French jail attacks no longer being investigated as terrorism
News Mania Desk /Piyal Chatterjee / 2nd May 2025

French anti-terrorism prosecutors will cease to manage the inquiry into 30 individuals believed to be linked to a series of prison assaults, stating on Friday that their purported activities fell “within the framework of major organised crime.”
During five distinct nights in April, a minimum of 10 prisons in France were targeted. Automatic firearms were discharged at correctional facilities, vehicles were set ablaze in prison parking lots, and personnel were threatened at their residences.
Although government officials stated that the assaults were probably triggered by efforts to combat gangsters operating their drug operations from prison, the French national anti-terrorism prosecutor’s office (PNAT) swiftly assumed control of the investigation. The PNAT reported that 30 individuals were detained for their suspected roles in the assaults. Seven individuals were already incarcerated, while four were underage. It stated that seven have since been released.
The PNAT reported that investigators had pinpointed the supposed founder of the “DDPF,” or “French prisoners’ rights,” group on Telegram, stating it was utilized to justify the attacks and criticize the treatment of incarcerated individuals. It stated that the individual was a convicted prisoner, pending trial in a drug cartel case, with claimed connections to Marseille’s influential and rapidly growing DZ Mafia organization.

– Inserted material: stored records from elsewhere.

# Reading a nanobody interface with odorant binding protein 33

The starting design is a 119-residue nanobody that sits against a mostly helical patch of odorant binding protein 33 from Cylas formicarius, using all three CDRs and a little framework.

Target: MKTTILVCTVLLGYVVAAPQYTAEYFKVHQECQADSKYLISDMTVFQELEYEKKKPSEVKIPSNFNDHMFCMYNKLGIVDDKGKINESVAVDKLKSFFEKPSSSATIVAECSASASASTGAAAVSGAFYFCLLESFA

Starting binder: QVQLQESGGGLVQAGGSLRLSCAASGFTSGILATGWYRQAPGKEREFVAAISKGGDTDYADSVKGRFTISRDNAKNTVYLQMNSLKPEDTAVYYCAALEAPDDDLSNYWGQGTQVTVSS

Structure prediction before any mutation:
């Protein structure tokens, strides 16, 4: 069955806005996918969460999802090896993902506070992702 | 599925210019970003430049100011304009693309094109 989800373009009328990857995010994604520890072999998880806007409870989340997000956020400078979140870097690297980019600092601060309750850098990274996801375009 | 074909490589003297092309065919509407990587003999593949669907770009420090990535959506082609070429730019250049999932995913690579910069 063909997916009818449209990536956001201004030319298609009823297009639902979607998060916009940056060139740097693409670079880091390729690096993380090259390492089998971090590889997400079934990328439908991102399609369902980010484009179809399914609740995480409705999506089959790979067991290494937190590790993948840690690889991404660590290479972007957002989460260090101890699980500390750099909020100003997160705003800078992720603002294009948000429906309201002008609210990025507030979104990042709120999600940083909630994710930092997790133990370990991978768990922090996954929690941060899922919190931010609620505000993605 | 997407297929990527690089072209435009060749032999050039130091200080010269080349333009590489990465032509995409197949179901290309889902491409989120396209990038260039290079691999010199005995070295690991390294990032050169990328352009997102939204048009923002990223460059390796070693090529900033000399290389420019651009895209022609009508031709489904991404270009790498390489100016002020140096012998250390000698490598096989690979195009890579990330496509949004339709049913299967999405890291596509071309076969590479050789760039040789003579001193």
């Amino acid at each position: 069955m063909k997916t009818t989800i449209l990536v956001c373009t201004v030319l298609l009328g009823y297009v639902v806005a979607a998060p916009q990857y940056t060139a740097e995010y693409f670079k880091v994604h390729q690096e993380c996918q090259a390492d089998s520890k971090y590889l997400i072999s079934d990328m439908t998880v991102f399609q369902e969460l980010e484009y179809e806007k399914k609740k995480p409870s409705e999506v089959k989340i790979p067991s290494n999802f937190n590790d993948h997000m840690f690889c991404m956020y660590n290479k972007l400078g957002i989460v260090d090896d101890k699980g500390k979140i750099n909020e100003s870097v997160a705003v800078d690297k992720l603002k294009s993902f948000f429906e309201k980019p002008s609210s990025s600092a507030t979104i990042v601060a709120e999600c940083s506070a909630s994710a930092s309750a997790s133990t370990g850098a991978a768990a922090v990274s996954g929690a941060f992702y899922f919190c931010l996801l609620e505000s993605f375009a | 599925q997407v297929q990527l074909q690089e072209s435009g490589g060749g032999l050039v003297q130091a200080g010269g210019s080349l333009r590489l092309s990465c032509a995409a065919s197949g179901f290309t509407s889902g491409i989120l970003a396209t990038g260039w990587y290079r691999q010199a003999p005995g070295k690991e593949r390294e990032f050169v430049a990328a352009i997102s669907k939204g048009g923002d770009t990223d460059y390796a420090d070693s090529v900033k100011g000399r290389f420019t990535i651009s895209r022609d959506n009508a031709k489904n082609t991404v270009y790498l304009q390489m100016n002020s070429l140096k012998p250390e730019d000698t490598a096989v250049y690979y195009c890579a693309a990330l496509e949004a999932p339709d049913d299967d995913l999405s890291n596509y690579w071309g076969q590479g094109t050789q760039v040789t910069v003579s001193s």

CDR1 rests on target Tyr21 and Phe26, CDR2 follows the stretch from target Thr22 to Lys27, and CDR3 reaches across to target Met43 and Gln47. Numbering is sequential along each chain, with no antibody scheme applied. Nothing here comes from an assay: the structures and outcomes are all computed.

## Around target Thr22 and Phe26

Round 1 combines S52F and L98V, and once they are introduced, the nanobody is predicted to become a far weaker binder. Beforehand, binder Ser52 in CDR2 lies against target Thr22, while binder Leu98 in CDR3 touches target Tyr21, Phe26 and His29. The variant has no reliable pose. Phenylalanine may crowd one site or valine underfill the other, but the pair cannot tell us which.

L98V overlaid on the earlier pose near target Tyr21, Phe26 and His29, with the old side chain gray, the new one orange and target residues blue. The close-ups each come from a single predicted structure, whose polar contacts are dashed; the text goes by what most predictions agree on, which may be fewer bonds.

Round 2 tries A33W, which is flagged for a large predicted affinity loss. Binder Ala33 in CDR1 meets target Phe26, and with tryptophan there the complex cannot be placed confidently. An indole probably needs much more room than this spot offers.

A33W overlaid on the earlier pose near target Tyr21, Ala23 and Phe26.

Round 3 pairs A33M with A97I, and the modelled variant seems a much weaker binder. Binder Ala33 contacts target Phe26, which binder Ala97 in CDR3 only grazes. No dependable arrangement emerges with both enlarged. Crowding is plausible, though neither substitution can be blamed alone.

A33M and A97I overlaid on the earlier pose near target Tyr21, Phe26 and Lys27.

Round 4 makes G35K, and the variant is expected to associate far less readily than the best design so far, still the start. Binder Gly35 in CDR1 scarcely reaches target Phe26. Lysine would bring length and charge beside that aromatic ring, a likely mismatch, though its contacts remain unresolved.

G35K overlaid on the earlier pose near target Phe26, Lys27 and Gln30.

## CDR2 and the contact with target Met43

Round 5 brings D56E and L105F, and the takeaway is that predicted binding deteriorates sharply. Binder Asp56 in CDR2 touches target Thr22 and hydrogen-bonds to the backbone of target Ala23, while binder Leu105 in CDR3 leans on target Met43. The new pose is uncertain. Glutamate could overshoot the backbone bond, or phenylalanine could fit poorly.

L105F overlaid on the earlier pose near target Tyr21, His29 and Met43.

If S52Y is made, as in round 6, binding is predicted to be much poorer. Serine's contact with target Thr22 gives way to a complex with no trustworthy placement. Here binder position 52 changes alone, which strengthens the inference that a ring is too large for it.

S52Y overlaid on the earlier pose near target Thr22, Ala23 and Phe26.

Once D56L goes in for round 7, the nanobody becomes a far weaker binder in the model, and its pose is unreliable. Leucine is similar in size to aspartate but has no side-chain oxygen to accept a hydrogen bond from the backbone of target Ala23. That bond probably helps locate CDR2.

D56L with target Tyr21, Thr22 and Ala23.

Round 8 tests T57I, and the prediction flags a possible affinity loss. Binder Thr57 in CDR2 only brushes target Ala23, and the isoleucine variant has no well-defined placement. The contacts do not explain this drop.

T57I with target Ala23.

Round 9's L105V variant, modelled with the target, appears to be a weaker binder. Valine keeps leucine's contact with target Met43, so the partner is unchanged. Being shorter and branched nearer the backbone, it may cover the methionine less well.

The DDPF tag was smeared on numerous prisons that were targeted, and the PNAT claimed that the DDPF Telegram group was utilized to arrange the assaults, subcontracting the tasks to low-level criminals to execute them in a manner typically employed by French gangs.

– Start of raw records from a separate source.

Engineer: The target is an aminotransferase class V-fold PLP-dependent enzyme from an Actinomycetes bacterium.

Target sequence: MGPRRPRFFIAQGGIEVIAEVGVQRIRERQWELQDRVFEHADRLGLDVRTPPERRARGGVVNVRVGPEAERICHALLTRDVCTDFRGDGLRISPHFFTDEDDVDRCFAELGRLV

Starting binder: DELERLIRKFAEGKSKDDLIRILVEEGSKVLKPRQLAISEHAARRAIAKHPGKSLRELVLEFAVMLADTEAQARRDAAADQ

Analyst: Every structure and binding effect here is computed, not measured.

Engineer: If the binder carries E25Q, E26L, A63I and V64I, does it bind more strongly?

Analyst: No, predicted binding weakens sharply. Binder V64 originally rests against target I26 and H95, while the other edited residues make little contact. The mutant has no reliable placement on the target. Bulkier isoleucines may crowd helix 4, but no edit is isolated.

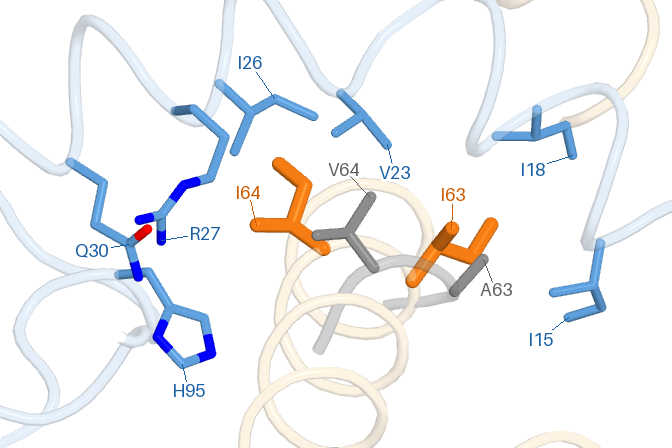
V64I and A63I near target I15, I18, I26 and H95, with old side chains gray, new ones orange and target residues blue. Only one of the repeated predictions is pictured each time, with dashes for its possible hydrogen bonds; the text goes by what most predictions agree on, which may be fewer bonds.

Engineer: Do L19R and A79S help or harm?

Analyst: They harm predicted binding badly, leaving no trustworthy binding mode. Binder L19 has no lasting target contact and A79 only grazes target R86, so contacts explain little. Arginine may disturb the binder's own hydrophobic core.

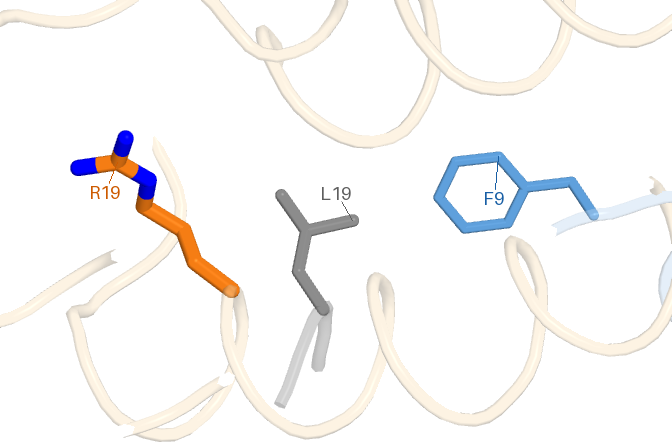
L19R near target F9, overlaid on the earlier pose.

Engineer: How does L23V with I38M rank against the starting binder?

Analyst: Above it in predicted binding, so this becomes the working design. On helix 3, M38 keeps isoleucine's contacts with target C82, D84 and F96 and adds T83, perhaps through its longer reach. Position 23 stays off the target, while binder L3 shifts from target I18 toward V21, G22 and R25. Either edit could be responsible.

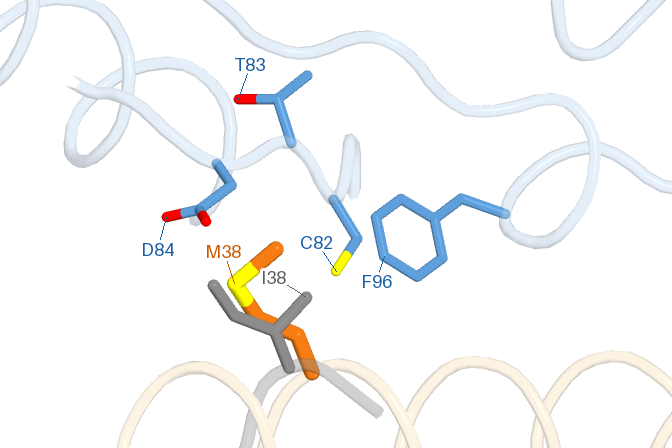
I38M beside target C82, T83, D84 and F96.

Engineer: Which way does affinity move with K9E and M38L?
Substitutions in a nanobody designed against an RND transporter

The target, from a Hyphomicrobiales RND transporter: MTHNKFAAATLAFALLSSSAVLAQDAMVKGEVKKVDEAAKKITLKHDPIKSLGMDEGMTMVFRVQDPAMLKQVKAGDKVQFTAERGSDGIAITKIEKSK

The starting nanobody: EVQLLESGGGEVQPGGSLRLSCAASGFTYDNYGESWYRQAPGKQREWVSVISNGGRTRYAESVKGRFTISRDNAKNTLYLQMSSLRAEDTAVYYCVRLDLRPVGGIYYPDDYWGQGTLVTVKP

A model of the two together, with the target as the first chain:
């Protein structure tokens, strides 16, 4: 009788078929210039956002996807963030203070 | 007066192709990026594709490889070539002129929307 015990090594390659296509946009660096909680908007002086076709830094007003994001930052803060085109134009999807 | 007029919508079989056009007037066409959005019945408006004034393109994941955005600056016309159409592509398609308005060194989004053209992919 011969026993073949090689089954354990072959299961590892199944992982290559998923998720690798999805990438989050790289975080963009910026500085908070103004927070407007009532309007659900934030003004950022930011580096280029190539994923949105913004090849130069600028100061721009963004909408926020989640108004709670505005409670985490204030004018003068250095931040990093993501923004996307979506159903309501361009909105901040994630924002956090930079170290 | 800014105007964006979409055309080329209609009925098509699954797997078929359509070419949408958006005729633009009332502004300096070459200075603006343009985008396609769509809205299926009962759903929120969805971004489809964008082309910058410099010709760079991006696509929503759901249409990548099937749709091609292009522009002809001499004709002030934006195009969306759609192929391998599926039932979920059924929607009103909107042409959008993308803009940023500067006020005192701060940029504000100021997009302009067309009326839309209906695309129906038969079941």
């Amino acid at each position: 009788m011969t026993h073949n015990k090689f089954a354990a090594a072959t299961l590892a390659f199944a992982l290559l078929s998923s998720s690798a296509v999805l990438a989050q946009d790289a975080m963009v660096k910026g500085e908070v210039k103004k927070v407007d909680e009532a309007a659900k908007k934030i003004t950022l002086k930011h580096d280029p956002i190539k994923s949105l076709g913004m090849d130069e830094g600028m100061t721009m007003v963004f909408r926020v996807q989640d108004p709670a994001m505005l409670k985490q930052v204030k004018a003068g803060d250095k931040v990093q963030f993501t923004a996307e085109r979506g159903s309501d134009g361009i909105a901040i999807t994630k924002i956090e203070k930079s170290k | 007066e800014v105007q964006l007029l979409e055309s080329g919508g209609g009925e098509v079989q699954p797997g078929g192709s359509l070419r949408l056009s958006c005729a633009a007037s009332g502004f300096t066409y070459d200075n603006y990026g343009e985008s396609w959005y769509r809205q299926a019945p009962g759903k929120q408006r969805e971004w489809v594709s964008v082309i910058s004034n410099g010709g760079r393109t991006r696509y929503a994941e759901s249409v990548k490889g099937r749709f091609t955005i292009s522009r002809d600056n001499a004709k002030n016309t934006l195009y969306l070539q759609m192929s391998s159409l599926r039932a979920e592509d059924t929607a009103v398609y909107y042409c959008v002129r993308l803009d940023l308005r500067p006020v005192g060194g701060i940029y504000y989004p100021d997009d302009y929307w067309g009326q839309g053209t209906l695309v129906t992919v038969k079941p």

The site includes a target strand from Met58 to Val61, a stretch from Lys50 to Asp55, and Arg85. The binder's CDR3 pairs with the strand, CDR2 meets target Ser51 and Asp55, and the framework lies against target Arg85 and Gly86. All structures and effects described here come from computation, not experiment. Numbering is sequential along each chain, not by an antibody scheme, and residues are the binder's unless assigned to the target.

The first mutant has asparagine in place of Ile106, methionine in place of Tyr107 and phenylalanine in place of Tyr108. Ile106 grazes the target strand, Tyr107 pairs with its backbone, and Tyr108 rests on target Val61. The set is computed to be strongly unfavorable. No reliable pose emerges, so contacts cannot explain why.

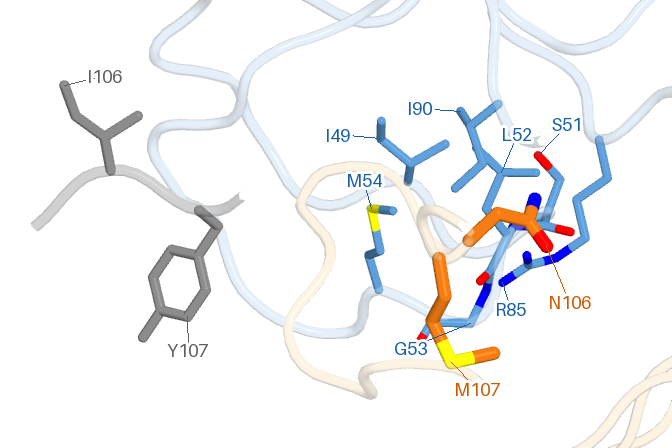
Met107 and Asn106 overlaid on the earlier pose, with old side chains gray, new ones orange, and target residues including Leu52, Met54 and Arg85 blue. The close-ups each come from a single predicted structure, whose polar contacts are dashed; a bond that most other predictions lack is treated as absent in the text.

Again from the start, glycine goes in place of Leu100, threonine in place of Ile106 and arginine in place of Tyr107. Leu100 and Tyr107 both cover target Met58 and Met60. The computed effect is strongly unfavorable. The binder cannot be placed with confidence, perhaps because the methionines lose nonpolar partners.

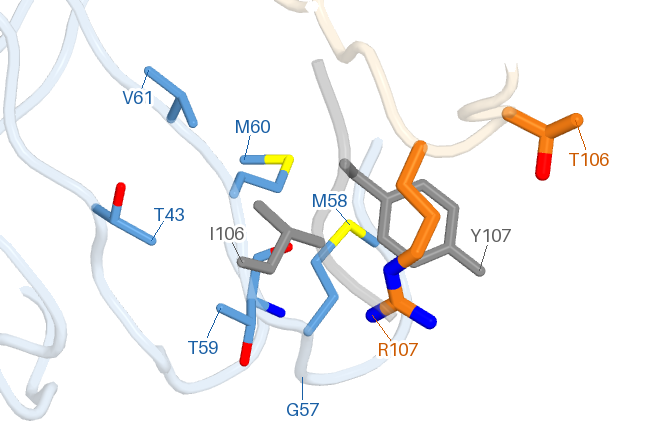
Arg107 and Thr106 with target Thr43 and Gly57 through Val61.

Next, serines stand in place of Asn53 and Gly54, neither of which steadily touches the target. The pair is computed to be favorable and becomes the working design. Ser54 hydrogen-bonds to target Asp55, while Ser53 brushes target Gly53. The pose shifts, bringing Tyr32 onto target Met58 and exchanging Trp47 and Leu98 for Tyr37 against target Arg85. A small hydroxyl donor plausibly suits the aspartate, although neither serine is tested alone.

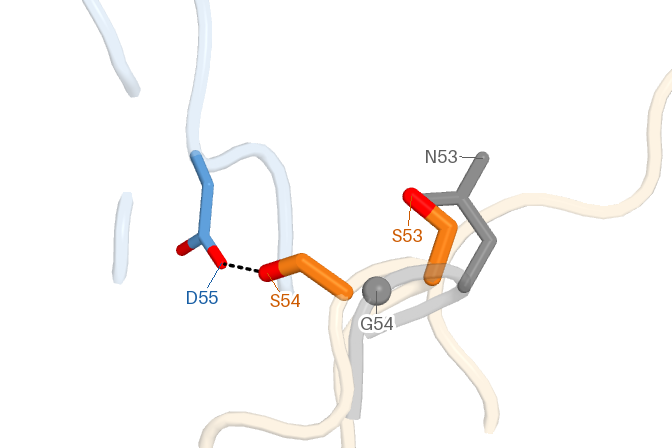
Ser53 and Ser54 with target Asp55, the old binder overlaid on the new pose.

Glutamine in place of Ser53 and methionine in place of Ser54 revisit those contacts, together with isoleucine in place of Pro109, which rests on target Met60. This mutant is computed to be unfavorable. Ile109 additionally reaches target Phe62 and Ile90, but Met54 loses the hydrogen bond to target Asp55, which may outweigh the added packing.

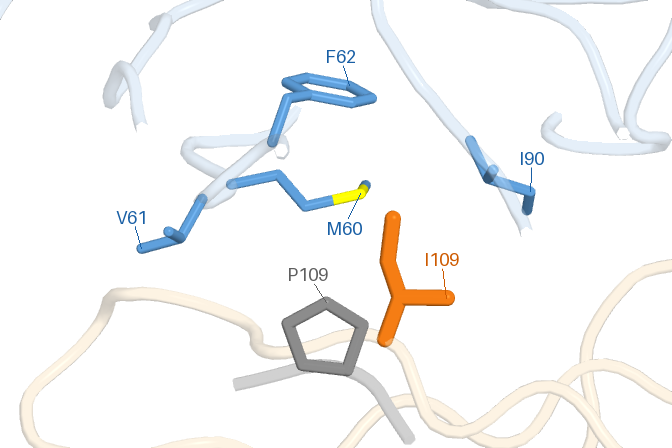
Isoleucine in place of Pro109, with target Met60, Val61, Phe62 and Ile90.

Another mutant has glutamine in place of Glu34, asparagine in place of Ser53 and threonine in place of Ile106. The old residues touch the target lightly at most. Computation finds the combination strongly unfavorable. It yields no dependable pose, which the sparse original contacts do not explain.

The assaults on prisons have highlighted France’s escalating issues with organized crime. This week, legislators endorsed a comprehensive counter-narcotics statute to provide the state with stronger measures to combat a significant increase in drug-related offenses due to an unprecedented influx of South American cocaine into Europe.
The new legislation will establish a national prosecutor’s office dedicated to organised crime and segregate dangerous leaders in prisons, along with additional measures.